Within the listing below, give again exactly the lines between the one containing "## Around target Asp19 and Thr21" and the one containing "Asn52Glu near target Asp19 and Leu63.", inclusive, pictures left aside.

[Supplied entries Boundary: Start]

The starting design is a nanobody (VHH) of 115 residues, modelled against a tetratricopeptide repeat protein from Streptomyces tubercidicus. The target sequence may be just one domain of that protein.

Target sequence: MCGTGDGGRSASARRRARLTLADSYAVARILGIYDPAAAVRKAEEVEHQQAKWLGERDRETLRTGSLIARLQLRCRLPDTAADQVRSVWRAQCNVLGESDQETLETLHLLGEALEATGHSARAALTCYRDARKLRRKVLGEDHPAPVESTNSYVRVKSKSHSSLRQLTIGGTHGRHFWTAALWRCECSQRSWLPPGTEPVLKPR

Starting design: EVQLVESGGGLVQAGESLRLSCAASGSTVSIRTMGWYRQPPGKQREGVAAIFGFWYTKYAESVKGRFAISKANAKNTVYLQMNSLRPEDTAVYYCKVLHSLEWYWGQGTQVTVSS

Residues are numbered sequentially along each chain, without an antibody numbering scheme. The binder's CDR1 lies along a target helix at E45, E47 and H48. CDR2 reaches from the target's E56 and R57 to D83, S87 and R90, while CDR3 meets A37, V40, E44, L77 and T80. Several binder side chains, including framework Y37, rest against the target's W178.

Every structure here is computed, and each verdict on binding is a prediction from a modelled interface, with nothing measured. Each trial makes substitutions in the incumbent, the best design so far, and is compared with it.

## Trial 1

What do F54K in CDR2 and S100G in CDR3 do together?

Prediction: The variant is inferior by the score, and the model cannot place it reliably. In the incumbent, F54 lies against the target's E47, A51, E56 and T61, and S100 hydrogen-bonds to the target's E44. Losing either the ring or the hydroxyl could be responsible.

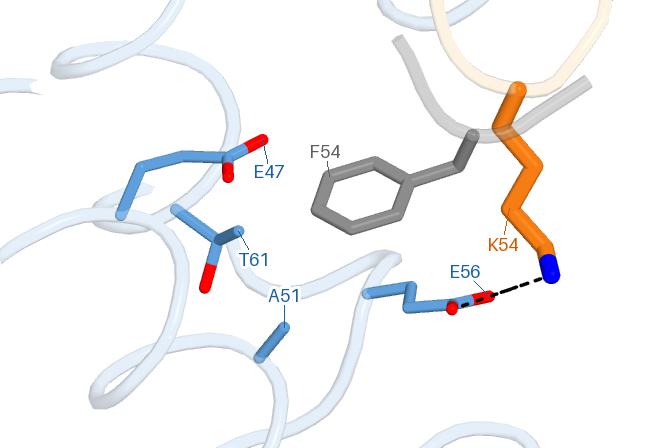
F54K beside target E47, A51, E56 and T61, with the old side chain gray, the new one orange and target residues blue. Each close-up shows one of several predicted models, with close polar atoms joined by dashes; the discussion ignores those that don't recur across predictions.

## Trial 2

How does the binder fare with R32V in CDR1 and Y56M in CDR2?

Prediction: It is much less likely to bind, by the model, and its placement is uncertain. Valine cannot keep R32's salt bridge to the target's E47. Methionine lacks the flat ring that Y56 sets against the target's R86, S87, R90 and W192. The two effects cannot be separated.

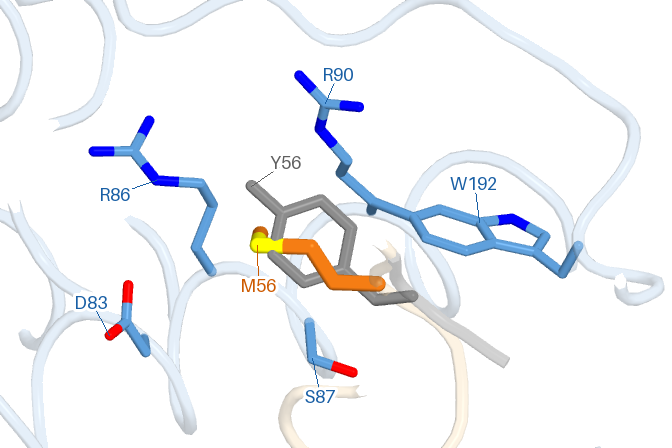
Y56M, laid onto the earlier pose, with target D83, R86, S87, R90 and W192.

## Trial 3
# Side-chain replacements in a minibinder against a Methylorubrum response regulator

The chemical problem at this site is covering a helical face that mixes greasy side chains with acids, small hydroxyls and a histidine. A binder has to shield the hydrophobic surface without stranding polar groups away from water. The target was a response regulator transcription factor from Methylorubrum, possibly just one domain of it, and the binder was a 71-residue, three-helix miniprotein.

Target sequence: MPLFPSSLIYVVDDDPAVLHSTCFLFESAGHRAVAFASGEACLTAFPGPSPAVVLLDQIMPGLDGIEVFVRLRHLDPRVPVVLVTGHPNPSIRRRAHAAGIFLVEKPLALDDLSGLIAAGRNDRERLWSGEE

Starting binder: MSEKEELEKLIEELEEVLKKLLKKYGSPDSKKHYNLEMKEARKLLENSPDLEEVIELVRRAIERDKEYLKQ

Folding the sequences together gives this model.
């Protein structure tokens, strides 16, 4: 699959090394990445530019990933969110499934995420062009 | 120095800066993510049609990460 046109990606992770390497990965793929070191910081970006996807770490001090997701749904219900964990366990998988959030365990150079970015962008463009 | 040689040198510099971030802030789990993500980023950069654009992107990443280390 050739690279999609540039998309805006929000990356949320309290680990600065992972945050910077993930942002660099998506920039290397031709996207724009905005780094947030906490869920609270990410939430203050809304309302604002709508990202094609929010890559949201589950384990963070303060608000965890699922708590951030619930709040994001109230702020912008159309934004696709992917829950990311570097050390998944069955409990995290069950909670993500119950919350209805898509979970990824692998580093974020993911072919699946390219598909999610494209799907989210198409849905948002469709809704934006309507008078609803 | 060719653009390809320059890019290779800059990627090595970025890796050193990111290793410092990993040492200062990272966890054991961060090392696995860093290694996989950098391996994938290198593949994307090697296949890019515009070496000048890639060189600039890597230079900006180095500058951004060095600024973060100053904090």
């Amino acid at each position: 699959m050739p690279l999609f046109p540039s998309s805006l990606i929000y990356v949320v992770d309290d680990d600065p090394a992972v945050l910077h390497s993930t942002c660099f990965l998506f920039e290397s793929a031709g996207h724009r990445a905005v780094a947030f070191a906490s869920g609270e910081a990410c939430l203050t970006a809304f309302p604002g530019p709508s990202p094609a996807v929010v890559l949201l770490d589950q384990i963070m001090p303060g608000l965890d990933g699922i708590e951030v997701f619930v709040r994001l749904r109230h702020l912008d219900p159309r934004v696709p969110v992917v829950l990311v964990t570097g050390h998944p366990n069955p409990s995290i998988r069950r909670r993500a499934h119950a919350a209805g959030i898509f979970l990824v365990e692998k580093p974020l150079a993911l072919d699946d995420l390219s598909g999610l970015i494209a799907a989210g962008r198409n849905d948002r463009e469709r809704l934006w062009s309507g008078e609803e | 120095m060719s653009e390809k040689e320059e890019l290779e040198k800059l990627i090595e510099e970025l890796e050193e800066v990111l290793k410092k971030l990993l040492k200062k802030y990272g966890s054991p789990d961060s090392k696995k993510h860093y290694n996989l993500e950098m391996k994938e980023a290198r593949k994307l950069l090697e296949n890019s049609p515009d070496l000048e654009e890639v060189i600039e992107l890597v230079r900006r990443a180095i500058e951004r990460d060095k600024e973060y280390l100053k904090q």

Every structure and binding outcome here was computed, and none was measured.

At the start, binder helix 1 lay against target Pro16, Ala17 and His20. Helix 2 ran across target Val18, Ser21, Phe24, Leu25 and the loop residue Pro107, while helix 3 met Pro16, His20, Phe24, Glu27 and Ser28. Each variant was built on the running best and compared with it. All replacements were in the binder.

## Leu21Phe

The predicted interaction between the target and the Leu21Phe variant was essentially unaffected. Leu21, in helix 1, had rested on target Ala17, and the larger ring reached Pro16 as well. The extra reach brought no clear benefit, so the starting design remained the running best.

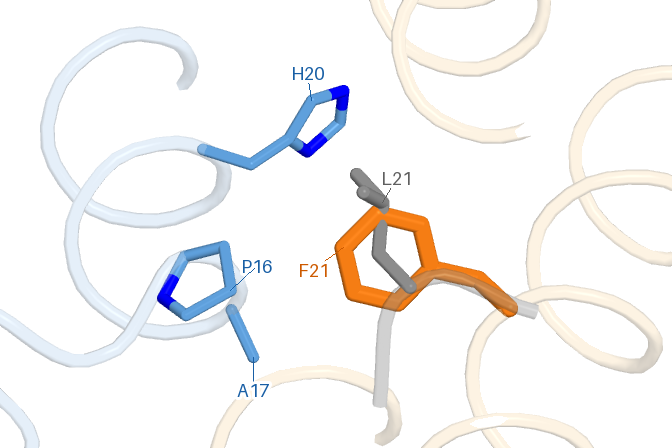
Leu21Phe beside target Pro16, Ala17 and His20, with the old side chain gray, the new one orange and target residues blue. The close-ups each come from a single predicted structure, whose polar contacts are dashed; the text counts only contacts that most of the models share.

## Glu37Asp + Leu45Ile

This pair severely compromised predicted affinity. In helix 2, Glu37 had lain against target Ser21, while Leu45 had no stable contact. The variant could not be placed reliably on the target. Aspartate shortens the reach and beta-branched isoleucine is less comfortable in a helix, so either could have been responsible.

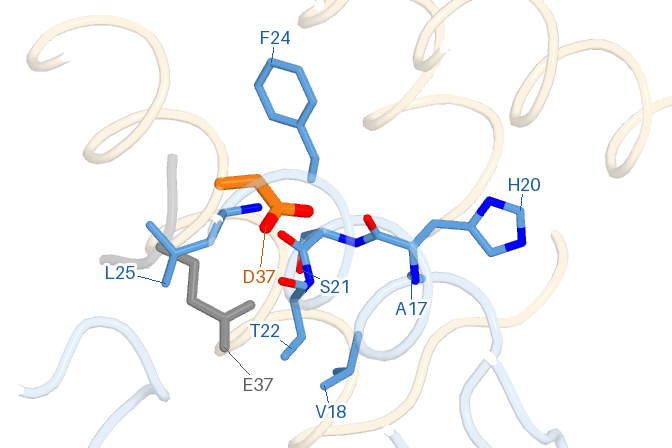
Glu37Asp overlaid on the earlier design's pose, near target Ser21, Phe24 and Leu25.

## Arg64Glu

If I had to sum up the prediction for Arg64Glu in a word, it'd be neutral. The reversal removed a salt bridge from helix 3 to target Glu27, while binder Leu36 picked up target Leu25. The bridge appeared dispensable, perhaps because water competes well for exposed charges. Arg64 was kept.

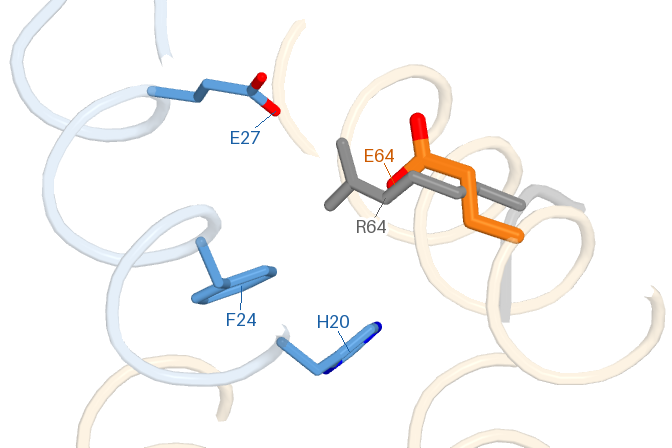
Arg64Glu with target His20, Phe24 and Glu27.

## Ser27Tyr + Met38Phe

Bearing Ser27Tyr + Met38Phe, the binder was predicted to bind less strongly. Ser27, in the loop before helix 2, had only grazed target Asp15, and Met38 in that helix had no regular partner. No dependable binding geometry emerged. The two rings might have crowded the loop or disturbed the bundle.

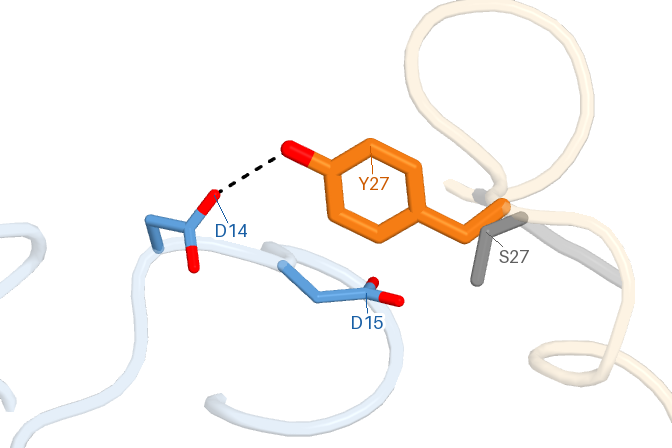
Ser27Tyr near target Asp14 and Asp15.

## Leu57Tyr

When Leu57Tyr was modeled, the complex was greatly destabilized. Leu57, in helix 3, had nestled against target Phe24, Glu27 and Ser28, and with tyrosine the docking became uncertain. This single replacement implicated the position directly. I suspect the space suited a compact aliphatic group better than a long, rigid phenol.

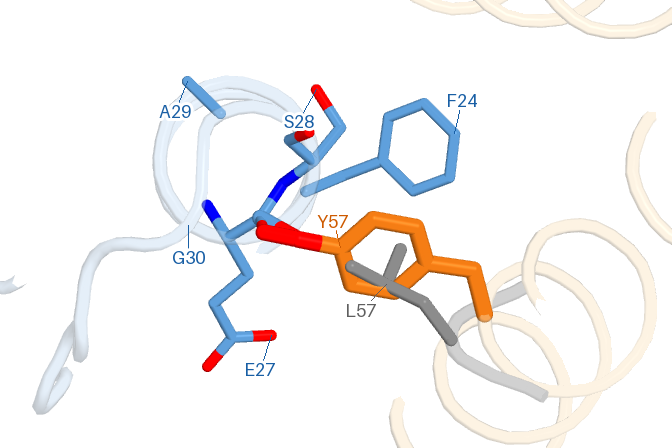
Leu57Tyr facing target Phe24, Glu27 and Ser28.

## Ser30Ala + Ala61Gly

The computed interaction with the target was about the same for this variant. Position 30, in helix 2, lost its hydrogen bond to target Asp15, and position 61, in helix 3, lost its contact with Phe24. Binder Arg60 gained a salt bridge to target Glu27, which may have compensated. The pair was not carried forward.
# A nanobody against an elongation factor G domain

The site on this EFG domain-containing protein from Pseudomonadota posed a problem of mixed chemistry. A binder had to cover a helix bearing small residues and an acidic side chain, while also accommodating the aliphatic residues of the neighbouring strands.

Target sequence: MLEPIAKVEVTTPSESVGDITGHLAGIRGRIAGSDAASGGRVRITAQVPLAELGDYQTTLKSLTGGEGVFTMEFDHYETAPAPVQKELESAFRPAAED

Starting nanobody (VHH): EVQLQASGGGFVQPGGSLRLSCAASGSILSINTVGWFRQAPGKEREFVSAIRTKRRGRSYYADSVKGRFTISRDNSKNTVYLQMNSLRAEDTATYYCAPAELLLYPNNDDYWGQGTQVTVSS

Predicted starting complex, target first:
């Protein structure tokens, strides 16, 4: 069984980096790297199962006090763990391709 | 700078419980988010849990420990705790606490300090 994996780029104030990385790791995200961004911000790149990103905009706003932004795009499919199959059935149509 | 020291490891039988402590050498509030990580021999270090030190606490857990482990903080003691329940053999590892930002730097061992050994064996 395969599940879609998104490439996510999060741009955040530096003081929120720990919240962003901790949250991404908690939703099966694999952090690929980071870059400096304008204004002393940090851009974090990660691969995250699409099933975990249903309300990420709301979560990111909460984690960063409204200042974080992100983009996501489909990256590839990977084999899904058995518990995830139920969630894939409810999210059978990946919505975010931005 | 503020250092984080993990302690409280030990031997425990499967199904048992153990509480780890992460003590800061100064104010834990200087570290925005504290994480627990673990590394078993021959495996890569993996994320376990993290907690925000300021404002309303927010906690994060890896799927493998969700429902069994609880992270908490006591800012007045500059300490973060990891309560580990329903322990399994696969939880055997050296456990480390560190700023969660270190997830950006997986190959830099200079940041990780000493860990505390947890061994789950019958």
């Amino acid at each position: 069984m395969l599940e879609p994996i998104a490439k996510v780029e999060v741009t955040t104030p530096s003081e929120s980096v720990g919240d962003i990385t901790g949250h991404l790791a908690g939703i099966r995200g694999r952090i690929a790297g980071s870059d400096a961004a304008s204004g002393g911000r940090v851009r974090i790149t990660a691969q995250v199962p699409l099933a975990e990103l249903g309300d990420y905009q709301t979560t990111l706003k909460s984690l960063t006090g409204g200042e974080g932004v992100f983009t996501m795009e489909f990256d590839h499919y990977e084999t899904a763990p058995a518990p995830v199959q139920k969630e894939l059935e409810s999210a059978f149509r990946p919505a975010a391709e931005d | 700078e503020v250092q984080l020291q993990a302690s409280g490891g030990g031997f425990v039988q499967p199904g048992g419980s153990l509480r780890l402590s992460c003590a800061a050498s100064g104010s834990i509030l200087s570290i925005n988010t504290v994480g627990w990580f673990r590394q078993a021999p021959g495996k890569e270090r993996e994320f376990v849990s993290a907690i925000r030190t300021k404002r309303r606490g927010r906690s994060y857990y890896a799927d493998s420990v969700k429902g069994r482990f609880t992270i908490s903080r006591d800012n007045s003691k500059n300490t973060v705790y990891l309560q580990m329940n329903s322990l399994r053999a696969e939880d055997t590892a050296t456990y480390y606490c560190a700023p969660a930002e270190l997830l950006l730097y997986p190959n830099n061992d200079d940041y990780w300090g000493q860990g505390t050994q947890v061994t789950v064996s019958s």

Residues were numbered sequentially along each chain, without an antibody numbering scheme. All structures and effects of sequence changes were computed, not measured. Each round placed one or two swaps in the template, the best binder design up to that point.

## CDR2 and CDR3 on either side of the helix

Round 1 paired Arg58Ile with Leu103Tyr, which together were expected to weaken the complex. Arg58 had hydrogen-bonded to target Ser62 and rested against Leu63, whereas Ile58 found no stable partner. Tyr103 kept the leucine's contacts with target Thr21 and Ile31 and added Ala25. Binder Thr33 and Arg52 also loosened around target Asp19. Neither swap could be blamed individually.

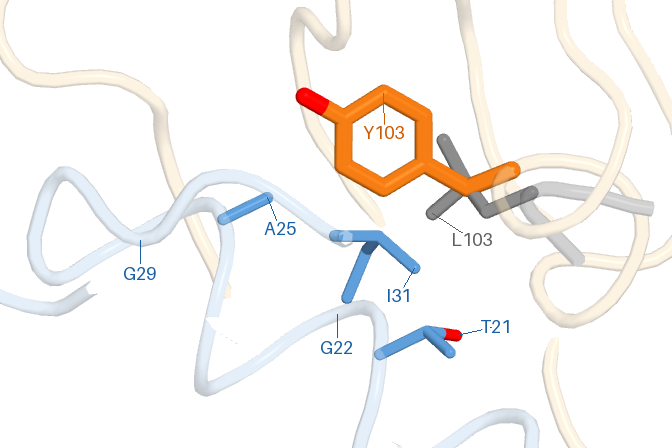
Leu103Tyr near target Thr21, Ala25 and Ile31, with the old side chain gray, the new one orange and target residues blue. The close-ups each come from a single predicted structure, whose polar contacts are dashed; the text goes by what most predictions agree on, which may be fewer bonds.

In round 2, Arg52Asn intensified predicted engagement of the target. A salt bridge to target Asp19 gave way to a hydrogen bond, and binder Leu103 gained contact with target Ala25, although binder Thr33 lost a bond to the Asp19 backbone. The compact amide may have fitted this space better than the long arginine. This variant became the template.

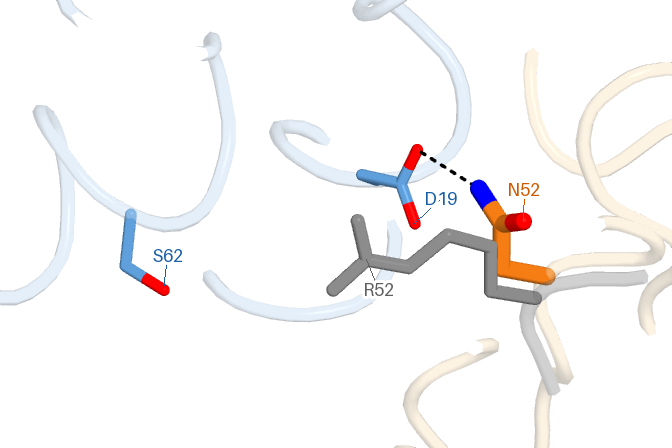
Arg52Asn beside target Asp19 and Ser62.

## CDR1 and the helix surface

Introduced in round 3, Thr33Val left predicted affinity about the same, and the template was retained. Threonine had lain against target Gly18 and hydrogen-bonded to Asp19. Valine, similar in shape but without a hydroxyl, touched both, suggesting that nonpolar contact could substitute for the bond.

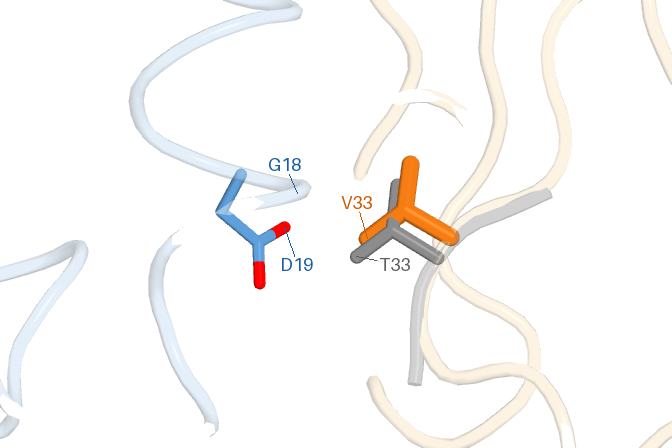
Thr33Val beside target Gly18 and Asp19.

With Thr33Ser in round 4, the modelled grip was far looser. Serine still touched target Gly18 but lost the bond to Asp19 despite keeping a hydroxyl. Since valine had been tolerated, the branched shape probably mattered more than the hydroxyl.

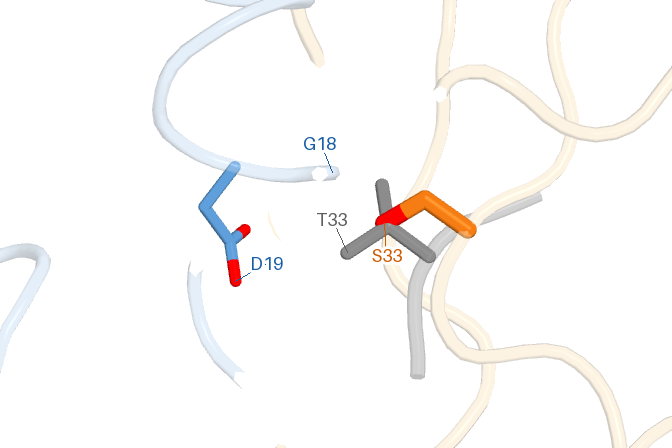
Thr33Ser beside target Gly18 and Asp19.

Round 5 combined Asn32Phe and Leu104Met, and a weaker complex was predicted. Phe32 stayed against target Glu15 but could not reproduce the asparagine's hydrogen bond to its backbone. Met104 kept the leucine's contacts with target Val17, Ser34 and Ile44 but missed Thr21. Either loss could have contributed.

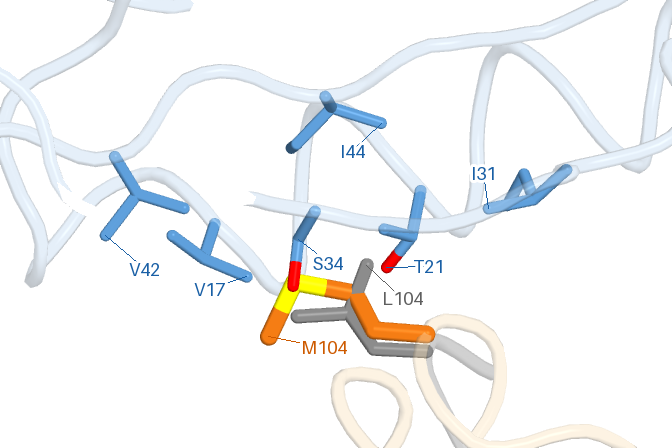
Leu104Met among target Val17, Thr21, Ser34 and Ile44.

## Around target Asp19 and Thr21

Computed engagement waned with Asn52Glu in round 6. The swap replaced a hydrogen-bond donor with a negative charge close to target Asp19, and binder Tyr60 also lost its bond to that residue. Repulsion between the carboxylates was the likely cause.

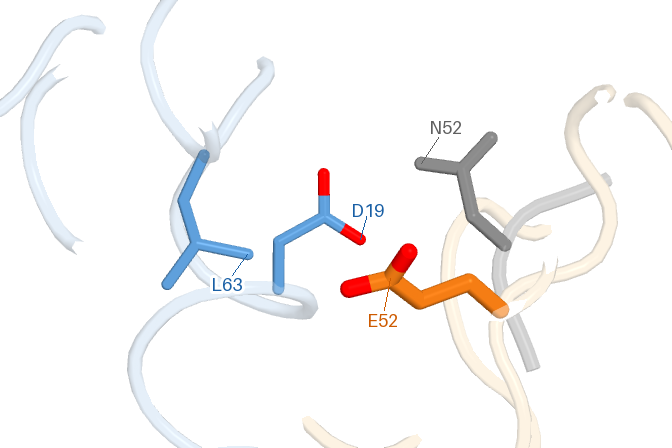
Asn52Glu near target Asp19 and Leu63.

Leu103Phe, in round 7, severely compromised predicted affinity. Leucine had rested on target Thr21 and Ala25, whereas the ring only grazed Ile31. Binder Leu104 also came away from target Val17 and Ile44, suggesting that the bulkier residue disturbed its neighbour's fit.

[Supplied entries Boundary: End]

**Response**.
## Around target Asp19 and Thr21

Computed engagement waned with Asn52Glu in round 6. The swap replaced a hydrogen-bond donor with a negative charge close to target Asp19, and binder Tyr60 also lost its bond to that residue. Repulsion between the carboxylates was the likely cause.

Asn52Glu near target Asp19 and Leu63.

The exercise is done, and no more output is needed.